Another 15 or so snaps came in close quarters, with the Steelers reverting to their goal line package in goal-to-go situations, where the team uses a true four-man front with either five or six linebackers. They began using six linebackers, but as the season progressed, tended to prefer to substitute one linebacker for an extra safety.
Most important in all this, however, is the fact that McLendon took roughly somewhere between 125 and 150 snaps in the nickel, or even dime defense, as one of two down linemen. Considering the amount of snaps that both Cameron Heyward and Stephon Tuitt were required to accumulate over the course of the season—just imagine if the Steelers didn’t have a nose tackle that could absorb some of those snaps.

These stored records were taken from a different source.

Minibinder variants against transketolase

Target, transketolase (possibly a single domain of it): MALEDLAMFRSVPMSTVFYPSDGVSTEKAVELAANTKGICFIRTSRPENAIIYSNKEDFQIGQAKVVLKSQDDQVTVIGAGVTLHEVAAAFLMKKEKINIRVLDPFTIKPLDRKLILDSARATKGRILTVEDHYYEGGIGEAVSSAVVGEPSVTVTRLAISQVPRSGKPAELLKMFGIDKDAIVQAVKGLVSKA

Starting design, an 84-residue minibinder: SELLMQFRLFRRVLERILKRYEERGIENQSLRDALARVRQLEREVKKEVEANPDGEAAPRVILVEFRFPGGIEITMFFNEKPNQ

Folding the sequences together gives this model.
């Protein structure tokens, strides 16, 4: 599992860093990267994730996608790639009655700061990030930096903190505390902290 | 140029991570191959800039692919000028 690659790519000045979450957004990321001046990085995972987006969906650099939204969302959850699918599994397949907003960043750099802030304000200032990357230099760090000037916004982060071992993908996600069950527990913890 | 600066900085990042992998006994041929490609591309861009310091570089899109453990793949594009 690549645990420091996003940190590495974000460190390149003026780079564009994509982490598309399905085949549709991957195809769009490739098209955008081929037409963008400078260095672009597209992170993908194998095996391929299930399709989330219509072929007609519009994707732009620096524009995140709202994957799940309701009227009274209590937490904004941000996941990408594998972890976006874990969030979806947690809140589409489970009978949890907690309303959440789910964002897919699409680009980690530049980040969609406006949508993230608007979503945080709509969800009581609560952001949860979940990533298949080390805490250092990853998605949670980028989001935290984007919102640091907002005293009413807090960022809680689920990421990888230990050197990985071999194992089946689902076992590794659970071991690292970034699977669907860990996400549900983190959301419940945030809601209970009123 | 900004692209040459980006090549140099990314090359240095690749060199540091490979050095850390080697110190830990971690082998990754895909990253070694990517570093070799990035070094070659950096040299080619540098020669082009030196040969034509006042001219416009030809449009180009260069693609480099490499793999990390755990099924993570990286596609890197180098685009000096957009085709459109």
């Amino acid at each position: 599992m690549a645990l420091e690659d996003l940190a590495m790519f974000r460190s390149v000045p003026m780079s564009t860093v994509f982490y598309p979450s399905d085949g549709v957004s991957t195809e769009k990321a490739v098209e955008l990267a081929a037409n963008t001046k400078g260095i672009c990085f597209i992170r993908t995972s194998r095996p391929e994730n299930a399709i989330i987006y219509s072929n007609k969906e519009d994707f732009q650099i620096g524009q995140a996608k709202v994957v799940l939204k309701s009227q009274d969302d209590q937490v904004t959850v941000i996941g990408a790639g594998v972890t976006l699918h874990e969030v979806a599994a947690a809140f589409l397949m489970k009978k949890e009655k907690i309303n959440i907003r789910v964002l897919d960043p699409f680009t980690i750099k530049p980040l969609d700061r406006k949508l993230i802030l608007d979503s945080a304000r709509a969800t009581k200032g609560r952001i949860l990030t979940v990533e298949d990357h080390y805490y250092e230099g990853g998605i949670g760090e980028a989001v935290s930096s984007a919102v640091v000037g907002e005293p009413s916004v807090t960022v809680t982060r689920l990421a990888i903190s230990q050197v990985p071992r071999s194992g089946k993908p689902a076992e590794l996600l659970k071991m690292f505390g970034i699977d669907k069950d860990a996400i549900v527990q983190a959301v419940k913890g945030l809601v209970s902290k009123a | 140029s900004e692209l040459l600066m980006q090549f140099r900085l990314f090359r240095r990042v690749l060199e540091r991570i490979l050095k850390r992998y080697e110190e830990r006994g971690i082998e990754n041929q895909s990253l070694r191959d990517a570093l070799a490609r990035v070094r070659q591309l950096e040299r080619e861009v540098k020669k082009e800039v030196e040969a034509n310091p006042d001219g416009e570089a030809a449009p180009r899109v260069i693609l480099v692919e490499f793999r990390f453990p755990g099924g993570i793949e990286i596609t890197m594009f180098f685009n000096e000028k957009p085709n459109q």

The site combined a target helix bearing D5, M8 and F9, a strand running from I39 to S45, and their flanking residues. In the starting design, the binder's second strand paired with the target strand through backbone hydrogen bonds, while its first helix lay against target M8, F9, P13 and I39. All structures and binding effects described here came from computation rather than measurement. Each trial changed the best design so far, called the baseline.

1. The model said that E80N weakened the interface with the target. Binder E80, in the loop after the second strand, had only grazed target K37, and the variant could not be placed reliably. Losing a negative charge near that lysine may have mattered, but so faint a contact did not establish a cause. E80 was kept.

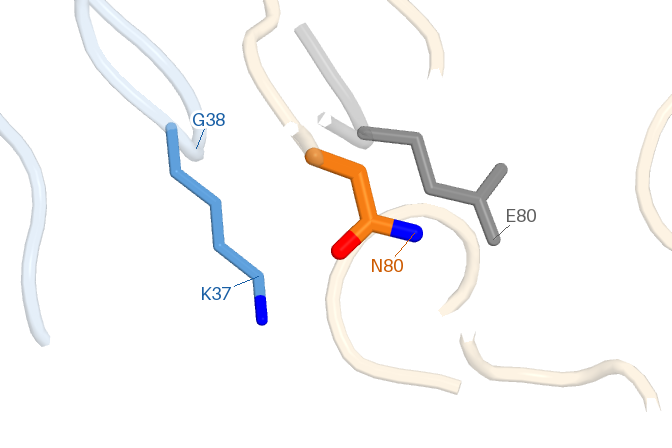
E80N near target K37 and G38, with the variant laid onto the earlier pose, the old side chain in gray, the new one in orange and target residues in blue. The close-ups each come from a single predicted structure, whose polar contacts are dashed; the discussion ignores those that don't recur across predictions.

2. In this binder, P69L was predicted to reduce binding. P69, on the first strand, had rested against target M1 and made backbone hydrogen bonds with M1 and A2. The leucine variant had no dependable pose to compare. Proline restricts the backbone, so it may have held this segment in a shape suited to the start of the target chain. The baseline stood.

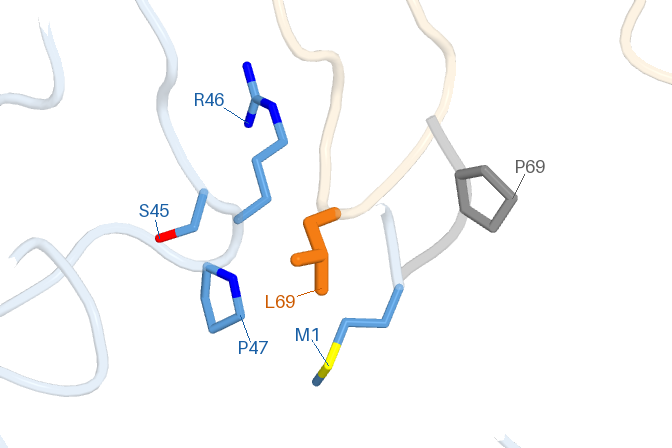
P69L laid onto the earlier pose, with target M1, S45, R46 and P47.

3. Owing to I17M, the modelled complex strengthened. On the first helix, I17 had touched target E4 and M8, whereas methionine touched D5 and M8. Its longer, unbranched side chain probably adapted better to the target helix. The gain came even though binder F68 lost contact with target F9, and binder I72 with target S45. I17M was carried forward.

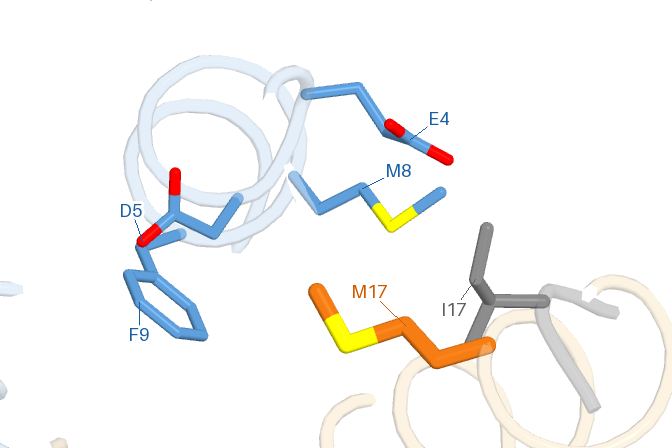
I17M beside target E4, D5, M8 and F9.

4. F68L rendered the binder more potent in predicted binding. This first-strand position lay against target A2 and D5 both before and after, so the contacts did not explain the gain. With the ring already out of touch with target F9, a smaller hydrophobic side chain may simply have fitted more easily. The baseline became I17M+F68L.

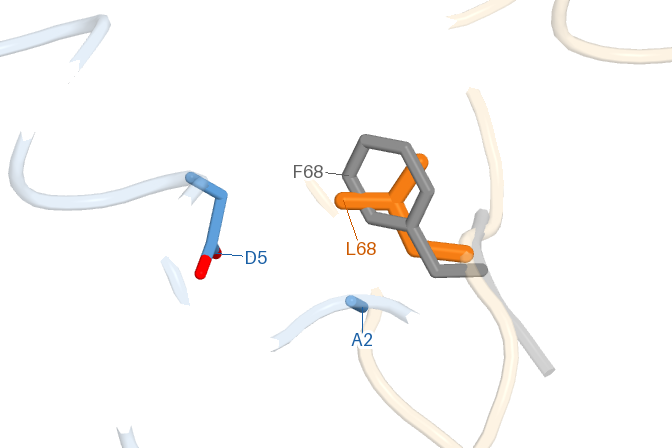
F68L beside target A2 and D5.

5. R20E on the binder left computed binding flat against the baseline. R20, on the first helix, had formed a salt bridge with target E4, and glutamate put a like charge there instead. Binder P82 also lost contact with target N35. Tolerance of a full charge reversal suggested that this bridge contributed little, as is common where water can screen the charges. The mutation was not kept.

The fact of the matter is, as it pertains to McLendon and his value to the team, in light of the reality of his pending free agency, is that he is not just a nose tackle, and that a true nose tackle is of much less value to the Steelers defense today—less so than it ever has been since they moved to a 3-4 defense.
What McLendon offers is a player who has flexibility, something that Hoke had, but McLendon is more physically gifted and more stout.
While he may not excel at everything, he can do anything that you ask of him. He can play the role of a traditional nose tackle. He can take on double teams, in spite of protestations to the contrary. He can be that two-gapper, but he can also be a penetrating one-gapper, where he is often at his best.
He can also play the five-tech defensive end, and he can play the three-tech defensive tackle in sub-packages. And we know that he can do all these things because he did all of them just last season, even in the same game. That is an element of his value that should not be so easily overlooked.